A faithful copy of the data is the goal; set it down exactly, without the images.
◇ ◇ ◇
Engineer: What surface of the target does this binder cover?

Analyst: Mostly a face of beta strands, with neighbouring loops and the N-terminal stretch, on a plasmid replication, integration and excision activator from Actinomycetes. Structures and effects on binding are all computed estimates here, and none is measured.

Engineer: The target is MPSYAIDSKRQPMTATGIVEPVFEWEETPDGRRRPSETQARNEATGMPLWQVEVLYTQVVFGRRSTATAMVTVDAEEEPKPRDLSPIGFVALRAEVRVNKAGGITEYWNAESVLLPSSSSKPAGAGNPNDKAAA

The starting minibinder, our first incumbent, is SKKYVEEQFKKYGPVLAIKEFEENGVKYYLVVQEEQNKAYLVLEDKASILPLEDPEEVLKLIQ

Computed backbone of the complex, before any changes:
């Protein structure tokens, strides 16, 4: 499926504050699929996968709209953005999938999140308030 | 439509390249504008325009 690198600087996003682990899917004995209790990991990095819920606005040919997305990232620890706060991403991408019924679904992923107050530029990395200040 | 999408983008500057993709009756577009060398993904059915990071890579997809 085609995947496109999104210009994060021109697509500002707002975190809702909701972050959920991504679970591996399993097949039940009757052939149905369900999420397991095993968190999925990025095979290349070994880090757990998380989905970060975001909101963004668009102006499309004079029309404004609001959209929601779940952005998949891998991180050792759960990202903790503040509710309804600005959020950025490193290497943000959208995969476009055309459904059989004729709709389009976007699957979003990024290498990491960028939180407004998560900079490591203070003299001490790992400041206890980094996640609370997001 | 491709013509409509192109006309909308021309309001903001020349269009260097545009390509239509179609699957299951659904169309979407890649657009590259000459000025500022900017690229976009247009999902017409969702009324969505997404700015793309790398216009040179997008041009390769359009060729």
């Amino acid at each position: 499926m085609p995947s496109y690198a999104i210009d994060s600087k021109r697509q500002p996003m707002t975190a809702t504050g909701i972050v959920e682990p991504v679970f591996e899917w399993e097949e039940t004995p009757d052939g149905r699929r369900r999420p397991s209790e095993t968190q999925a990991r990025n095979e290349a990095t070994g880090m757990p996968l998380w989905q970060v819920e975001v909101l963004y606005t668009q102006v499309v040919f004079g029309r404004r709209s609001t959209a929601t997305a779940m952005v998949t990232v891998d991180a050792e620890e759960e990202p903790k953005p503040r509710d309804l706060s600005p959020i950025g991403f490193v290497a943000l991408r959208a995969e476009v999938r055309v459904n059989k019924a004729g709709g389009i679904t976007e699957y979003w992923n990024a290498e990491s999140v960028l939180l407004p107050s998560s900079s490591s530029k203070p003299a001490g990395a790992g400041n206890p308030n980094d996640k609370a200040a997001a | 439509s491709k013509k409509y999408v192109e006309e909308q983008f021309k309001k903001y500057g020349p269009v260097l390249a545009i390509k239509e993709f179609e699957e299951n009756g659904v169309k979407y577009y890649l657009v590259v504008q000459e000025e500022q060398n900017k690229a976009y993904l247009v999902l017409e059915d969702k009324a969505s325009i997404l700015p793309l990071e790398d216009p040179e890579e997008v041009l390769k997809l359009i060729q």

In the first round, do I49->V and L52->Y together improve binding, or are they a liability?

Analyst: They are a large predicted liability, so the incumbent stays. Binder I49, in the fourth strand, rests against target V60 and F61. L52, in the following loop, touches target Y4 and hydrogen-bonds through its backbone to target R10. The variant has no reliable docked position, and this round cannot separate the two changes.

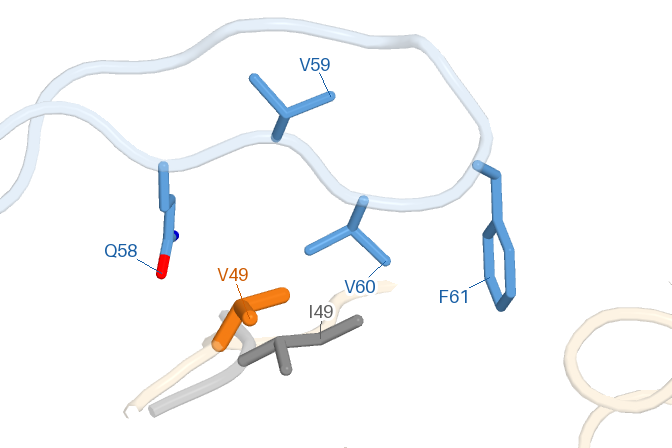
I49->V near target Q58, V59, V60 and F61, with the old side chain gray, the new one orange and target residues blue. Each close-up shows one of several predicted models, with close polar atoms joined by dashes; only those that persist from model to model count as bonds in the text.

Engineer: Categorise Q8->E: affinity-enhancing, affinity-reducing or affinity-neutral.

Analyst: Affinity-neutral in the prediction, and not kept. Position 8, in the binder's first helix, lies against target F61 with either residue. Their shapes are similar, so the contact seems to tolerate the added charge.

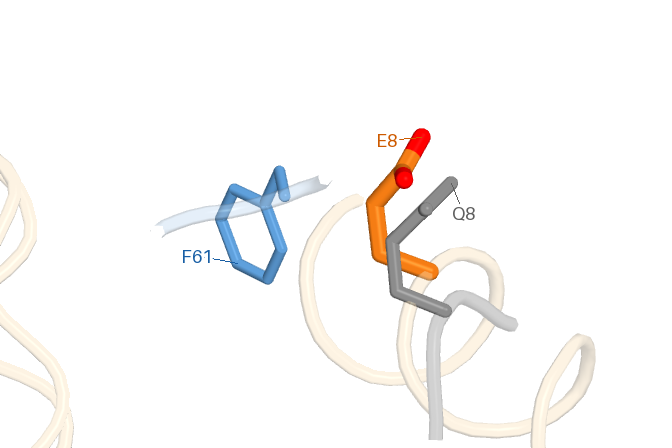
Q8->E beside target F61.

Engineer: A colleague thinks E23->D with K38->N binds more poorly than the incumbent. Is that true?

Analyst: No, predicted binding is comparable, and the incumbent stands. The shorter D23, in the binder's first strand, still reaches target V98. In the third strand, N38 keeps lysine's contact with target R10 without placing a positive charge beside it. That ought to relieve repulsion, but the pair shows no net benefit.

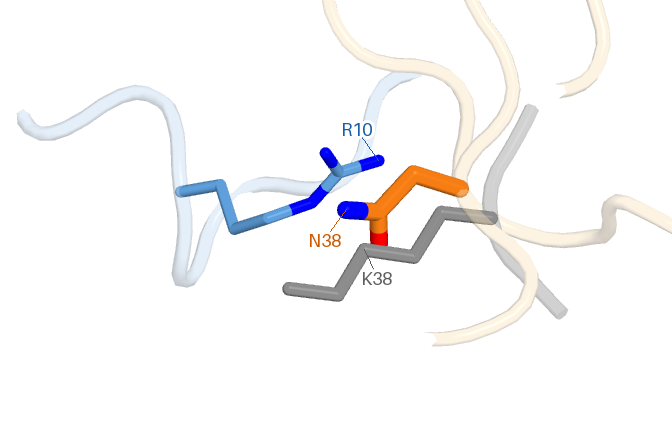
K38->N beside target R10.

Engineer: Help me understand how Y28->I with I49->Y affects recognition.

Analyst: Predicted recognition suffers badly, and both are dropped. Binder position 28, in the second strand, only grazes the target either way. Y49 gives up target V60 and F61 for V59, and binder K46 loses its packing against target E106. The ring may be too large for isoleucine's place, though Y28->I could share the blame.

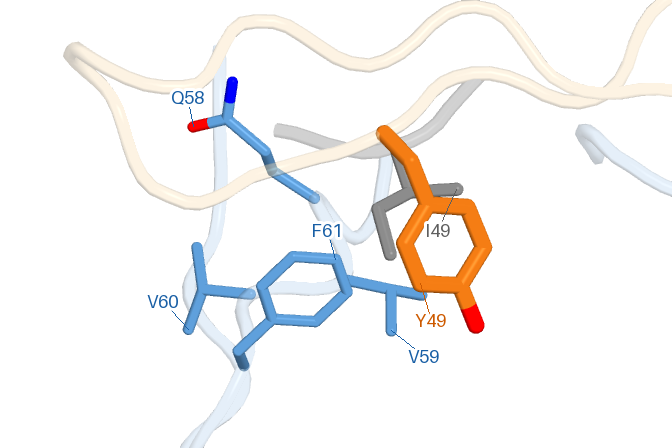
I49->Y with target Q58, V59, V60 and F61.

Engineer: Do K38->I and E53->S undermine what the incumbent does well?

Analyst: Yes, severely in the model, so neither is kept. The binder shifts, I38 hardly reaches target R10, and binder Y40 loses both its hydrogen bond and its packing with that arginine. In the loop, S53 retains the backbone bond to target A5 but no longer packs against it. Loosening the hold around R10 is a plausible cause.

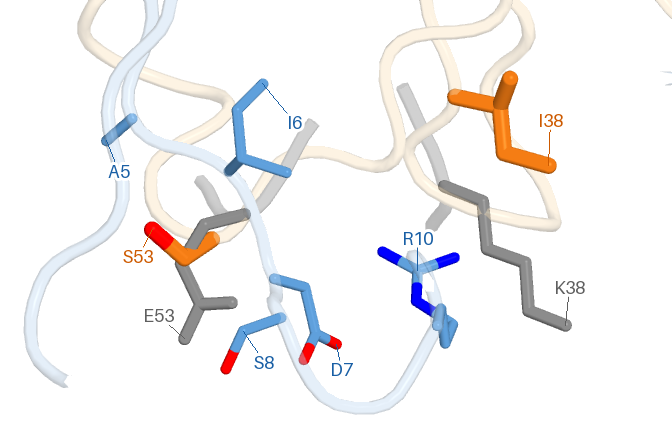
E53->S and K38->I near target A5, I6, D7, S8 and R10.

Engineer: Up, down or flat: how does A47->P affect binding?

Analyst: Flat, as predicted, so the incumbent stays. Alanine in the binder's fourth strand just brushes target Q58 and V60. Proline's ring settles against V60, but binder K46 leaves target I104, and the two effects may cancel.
◇ ◇ ◇
**Task result**
Engineer: What surface of the target does this binder cover?

Analyst: Mostly a face of beta strands, with neighbouring loops and the N-terminal stretch, on a plasmid replication, integration and excision activator from Actinomycetes. Structures and effects on binding are all computed estimates here, and none is measured.

Engineer: The target is MPSYAIDSKRQPMTATGIVEPVFEWEETPDGRRRPSETQARNEATGMPLWQVEVLYTQVVFGRRSTATAMVTVDAEEEPKPRDLSPIGFVALRAEVRVNKAGGITEYWNAESVLLPSSSSKPAGAGNPNDKAAA

The starting minibinder, our first incumbent, is SKKYVEEQFKKYGPVLAIKEFEENGVKYYLVVQEEQNKAYLVLEDKASILPLEDPEEVLKLIQ

Computed backbone of the complex, before any changes:
């Protein structure tokens, strides 16, 4: 499926504050699929996968709209953005999938999140308030 | 439509390249504008325009 690198600087996003682990899917004995209790990991990095819920606005040919997305990232620890706060991403991408019924679904992923107050530029990395200040 | 999408983008500057993709009756577009060398993904059915990071890579997809 085609995947496109999104210009994060021109697509500002707002975190809702909701972050959920991504679970591996399993097949039940009757052939149905369900999420397991095993968190999925990025095979290349070994880090757990998380989905970060975001909101963004668009102006499309004079029309404004609001959209929601779940952005998949891998991180050792759960990202903790503040509710309804600005959020950025490193290497943000959208995969476009055309459904059989004729709709389009976007699957979003990024290498990491960028939180407004998560900079490591203070003299001490790992400041206890980094996640609370997001 | 491709013509409509192109006309909308021309309001903001020349269009260097545009390509239509179609699957299951659904169309979407890649657009590259000459000025500022900017690229976009247009999902017409969702009324969505997404700015793309790398216009040179997008041009390769359009060729």
């Amino acid at each position: 499926m085609p995947s496109y690198a999104i210009d994060s600087k021109r697509q500002p996003m707002t975190a809702t504050g909701i972050v959920e682990p991504v679970f591996e899917w399993e097949e039940t004995p009757d052939g149905r699929r369900r999420p397991s209790e095993t968190q999925a990991r990025n095979e290349a990095t070994g880090m757990p996968l998380w989905q970060v819920e975001v909101l963004y606005t668009q102006v499309v040919f004079g029309r404004r709209s609001t959209a929601t997305a779940m952005v998949t990232v891998d991180a050792e620890e759960e990202p903790k953005p503040r509710d309804l706060s600005p959020i950025g991403f490193v290497a943000l991408r959208a995969e476009v999938r055309v459904n059989k019924a004729g709709g389009i679904t976007e699957y979003w992923n990024a290498e990491s999140v960028l939180l407004p107050s998560s900079s490591s530029k203070p003299a001490g990395a790992g400041n206890p308030n980094d996640k609370a200040a997001a | 439509s491709k013509k409509y999408v192109e006309e909308q983008f021309k309001k903001y500057g020349p269009v260097l390249a545009i390509k239509e993709f179609e699957e299951n009756g659904v169309k979407y577009y890649l657009v590259v504008q000459e000025e500022q060398n900017k690229a976009y993904l247009v999902l017409e059915d969702k009324a969505s325009i997404l700015p793309l990071e790398d216009p040179e890579e997008v041009l390769k997809l359009i060729q």

In the first round, do I49->V and L52->Y together improve binding, or are they a liability?

Analyst: They are a large predicted liability, so the incumbent stays. Binder I49, in the fourth strand, rests against target V60 and F61. L52, in the following loop, touches target Y4 and hydrogen-bonds through its backbone to target R10. The variant has no reliable docked position, and this round cannot separate the two changes.

I49->V near target Q58, V59, V60 and F61, with the old side chain gray, the new one orange and target residues blue. Each close-up shows one of several predicted models, with close polar atoms joined by dashes; only those that persist from model to model count as bonds in the text.

Engineer: Categorise Q8->E: affinity-enhancing, affinity-reducing or affinity-neutral.

Analyst: Affinity-neutral in the prediction, and not kept. Position 8, in the binder's first helix, lies against target F61 with either residue. Their shapes are similar, so the contact seems to tolerate the added charge.

Q8->E beside target F61.

Engineer: A colleague thinks E23->D with K38->N binds more poorly than the incumbent. Is that true?

Analyst: No, predicted binding is comparable, and the incumbent stands. The shorter D23, in the binder's first strand, still reaches target V98. In the third strand, N38 keeps lysine's contact with target R10 without placing a positive charge beside it. That ought to relieve repulsion, but the pair shows no net benefit.

K38->N beside target R10.

Engineer: Help me understand how Y28->I with I49->Y affects recognition.

Analyst: Predicted recognition suffers badly, and both are dropped. Binder position 28, in the second strand, only grazes the target either way. Y49 gives up target V60 and F61 for V59, and binder K46 loses its packing against target E106. The ring may be too large for isoleucine's place, though Y28->I could share the blame.

I49->Y with target Q58, V59, V60 and F61.

Engineer: Do K38->I and E53->S undermine what the incumbent does well?

Analyst: Yes, severely in the model, so neither is kept. The binder shifts, I38 hardly reaches target R10, and binder Y40 loses both its hydrogen bond and its packing with that arginine. In the loop, S53 retains the backbone bond to target A5 but no longer packs against it. Loosening the hold around R10 is a plausible cause.

E53->S and K38->I near target A5, I6, D7, S8 and R10.

Engineer: Up, down or flat: how does A47->P affect binding?

Analyst: Flat, as predicted, so the incumbent stays. Alanine in the binder's fourth strand just brushes target Q58 and V60. Proline's ring settles against V60, but binder K46 leaves target I104, and the two effects may cancel.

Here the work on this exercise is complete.